In case you didn’t realise I was away at a conference for the first three days of this week. While I was there I was checking my emails when I saw an urgent message from someone who needed a relatively instant response from me that I was unable to deal with until I got home. It was nothing to do with church stuff but needed attention. Harumph!
I felt a bit helpless and also (if I am honest) a bit put upon. There is nothing I can do about it until tomorrow (Thursday). I can’t change that fact. But the email did not seem to take into account the possibility that I might not be able to do anything until tomorrow and set an impossible deadline for me to comply with. It felt a bit unfair. Because someone else had not got their administrative act together soon enough now I felt under pressure and was being expected to sort things out in an unrealistic time frame. Harumph!
Then I wondered how often I do that to other people. Do I place them under pressure to fit in with me and my plans? Do I ask other people to adjust to me (perhaps even because of my own inefficiency) to dig me out of a hole? Do I assume that everyone else is as available as me? Do I expect other people to put aside what is important for them in order to do what is important for me? Harumph?

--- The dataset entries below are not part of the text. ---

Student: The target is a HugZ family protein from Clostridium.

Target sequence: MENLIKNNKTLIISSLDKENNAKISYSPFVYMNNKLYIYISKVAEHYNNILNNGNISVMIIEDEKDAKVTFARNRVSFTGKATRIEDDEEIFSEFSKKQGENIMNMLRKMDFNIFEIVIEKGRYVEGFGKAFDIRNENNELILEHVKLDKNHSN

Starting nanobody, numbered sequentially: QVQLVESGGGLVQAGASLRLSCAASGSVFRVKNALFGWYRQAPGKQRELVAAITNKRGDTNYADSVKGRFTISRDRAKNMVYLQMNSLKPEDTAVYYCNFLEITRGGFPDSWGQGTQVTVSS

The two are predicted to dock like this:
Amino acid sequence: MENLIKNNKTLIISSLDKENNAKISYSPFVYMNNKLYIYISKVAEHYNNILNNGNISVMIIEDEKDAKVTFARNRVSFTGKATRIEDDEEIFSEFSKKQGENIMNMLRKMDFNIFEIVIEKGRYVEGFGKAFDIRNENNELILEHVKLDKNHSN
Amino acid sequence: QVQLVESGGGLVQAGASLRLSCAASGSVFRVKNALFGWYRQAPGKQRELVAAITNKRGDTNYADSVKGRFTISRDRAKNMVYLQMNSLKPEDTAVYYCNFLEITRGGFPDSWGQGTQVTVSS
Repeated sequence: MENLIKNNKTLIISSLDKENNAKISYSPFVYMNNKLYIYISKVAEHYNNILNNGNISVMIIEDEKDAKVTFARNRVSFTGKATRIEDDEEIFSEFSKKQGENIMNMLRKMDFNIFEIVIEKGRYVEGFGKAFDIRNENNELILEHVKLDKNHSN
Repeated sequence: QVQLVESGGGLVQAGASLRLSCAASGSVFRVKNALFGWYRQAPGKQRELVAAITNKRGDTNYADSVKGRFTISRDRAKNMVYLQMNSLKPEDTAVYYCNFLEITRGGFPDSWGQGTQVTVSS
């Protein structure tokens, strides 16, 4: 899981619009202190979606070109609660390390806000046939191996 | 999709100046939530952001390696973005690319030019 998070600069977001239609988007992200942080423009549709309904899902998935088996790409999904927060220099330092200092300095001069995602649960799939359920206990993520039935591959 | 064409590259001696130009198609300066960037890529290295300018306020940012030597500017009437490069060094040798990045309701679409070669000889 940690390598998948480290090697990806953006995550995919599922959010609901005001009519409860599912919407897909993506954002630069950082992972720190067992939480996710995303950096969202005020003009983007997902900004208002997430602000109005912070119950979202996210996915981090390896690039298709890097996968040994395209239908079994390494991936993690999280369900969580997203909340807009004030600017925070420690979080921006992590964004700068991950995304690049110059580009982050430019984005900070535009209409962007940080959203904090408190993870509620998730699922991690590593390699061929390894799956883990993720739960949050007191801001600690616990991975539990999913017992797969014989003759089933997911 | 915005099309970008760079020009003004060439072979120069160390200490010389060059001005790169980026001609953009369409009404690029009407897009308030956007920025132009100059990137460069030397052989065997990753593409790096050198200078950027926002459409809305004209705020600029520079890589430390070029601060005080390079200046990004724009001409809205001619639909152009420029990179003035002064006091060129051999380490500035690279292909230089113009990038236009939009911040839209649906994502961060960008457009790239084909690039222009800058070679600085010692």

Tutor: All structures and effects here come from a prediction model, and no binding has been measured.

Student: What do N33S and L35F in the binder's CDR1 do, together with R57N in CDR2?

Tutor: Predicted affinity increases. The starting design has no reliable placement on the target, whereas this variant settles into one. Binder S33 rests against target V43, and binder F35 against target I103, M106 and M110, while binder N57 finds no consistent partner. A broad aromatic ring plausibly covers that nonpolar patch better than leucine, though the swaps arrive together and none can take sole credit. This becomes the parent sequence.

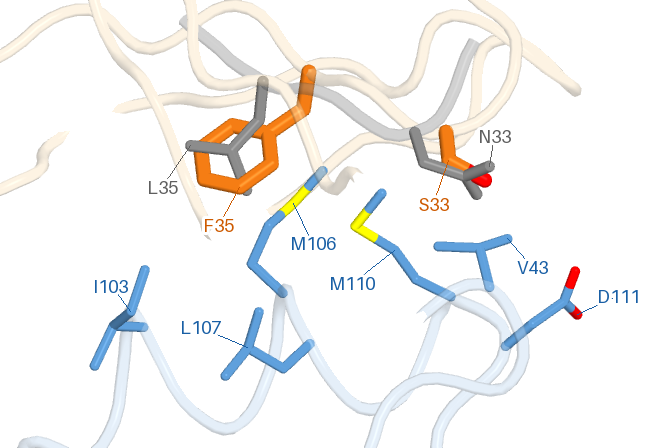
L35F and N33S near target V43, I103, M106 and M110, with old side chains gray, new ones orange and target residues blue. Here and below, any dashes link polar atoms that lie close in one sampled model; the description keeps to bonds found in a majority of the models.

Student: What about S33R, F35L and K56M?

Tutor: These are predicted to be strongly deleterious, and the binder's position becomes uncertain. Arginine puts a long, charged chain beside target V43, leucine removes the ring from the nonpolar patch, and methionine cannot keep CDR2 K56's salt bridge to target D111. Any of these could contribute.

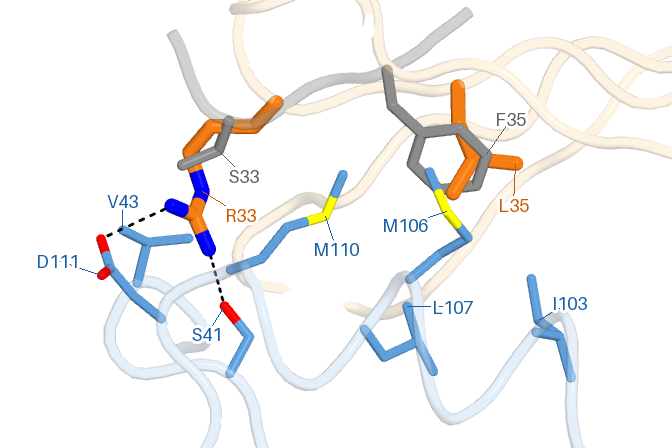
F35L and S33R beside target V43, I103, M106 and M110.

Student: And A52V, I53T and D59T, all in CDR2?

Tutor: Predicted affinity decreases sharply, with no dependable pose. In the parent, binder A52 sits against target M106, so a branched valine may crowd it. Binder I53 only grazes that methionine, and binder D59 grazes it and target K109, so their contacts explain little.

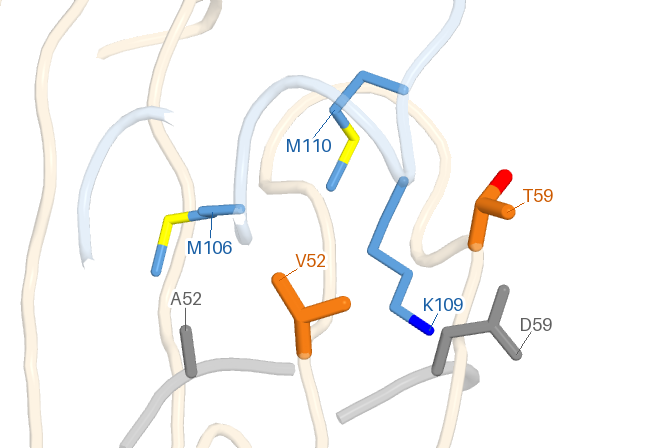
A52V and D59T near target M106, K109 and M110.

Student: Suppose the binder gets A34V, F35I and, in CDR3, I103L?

At the conference there was a moment where we reflected on a description of Jesus ’emptying himself’ – divesting himself of his divine rights to take on humanity (while not compromising his God-ness – kaboom! [the sound of theological brains exploding as they grapple with it). There is so much in this but one aspect is that of humility: he did the unthinkable and reversed the expectations of the day that were about social climbing and looking down on others. One part of the Christian message is that in Jesus God re-turned humility from being regarded as something despicable into a virtue. hmmm.
With that in mind I decided that I should stop grumpily harumphing and get on with being gracious. And I should try to ensure that I was not expecting everyone else to dance to my rhythm and join in with me on my terms.